Records drawn from a dataset
__________________________________________________
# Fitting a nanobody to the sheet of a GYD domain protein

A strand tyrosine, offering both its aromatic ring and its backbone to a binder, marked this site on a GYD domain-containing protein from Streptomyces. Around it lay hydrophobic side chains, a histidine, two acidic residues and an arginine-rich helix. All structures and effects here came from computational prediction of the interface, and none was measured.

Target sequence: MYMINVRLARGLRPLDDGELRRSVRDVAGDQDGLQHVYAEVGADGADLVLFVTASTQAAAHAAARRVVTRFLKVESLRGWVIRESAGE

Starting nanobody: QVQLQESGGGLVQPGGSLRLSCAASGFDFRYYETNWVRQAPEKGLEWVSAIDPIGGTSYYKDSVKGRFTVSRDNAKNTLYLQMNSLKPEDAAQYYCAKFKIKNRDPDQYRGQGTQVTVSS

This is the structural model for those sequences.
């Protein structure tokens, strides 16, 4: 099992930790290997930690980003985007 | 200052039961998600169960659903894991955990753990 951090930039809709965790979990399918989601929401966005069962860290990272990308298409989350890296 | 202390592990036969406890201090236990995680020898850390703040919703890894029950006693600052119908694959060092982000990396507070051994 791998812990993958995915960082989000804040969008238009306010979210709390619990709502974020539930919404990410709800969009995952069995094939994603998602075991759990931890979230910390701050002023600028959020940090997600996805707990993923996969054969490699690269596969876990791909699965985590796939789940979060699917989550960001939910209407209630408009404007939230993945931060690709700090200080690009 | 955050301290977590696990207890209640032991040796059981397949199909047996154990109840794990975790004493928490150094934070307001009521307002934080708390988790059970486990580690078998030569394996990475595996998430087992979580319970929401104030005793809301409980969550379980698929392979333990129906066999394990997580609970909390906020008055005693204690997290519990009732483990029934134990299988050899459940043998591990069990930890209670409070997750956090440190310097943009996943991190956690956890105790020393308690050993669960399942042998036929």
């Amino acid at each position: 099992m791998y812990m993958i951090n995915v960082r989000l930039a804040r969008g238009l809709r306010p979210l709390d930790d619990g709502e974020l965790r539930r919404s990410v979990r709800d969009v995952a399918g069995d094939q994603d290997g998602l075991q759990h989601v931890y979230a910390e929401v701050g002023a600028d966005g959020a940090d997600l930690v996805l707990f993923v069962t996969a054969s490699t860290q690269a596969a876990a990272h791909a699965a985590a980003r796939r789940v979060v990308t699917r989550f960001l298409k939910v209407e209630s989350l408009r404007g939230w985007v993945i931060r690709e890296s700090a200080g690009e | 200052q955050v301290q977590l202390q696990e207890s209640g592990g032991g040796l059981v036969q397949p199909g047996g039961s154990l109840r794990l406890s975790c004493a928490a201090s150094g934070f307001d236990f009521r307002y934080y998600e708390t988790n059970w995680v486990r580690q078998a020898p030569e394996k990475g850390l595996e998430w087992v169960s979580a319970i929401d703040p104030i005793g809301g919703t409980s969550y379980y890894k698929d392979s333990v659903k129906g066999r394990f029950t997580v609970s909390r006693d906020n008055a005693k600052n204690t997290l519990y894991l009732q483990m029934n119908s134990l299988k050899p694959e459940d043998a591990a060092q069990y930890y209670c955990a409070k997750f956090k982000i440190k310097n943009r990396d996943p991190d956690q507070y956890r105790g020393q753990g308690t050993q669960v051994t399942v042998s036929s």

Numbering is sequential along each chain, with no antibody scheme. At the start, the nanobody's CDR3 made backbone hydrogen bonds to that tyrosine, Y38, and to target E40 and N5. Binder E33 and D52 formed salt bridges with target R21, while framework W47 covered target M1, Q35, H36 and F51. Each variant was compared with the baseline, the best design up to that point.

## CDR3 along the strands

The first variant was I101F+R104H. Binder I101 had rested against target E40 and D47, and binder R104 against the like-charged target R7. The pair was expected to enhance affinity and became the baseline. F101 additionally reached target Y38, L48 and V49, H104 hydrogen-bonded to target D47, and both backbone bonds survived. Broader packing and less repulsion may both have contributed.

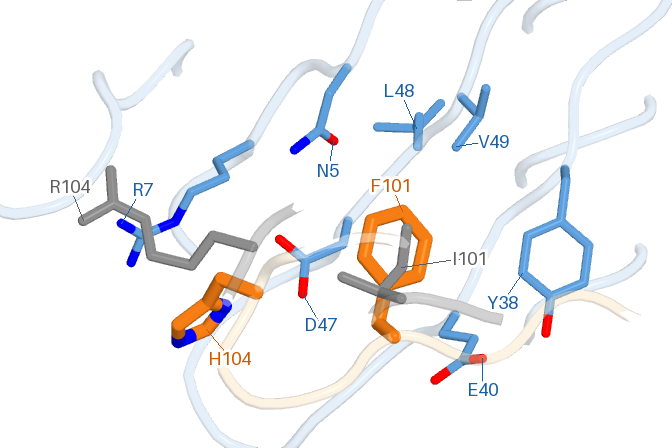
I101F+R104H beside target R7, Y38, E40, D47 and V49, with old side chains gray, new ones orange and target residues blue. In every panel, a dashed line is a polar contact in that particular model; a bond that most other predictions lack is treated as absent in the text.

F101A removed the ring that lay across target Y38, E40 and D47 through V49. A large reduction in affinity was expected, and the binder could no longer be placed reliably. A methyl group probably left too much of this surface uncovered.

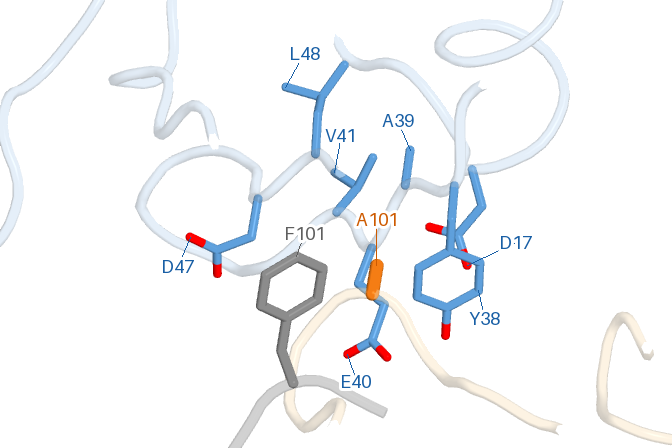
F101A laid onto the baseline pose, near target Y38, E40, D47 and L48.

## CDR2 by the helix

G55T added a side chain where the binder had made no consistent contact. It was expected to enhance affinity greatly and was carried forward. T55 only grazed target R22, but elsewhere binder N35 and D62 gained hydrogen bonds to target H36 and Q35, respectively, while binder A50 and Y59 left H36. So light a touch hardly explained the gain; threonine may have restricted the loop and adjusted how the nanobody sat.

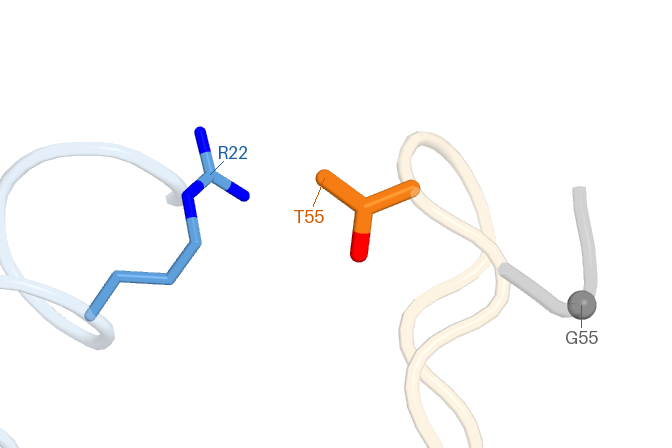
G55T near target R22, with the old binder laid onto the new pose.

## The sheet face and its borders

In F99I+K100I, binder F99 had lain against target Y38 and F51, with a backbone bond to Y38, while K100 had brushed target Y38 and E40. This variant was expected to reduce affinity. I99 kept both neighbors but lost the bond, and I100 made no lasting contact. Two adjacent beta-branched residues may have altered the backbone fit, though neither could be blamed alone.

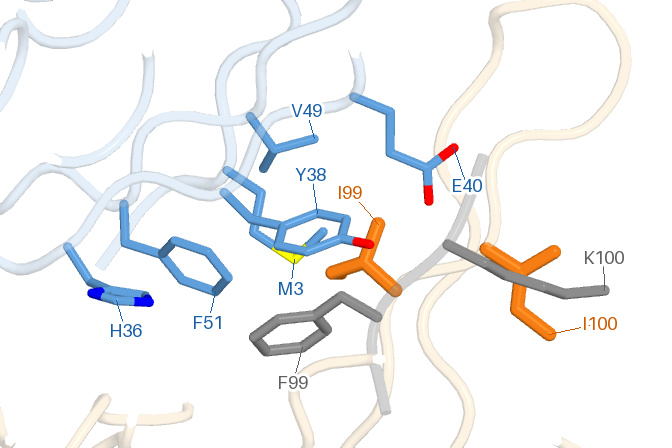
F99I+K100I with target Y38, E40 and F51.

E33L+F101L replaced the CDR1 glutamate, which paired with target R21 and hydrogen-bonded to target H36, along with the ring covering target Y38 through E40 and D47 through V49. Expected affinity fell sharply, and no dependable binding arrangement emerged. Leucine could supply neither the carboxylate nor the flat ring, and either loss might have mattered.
__________________________________________________
Work item
Among the lines above, find those with the word "laid" and list them.

Answer to this problem
F101A laid onto the baseline pose, near target Y38, E40, D47 and L48.
G55T near target R22, with the old binder laid onto the new pose.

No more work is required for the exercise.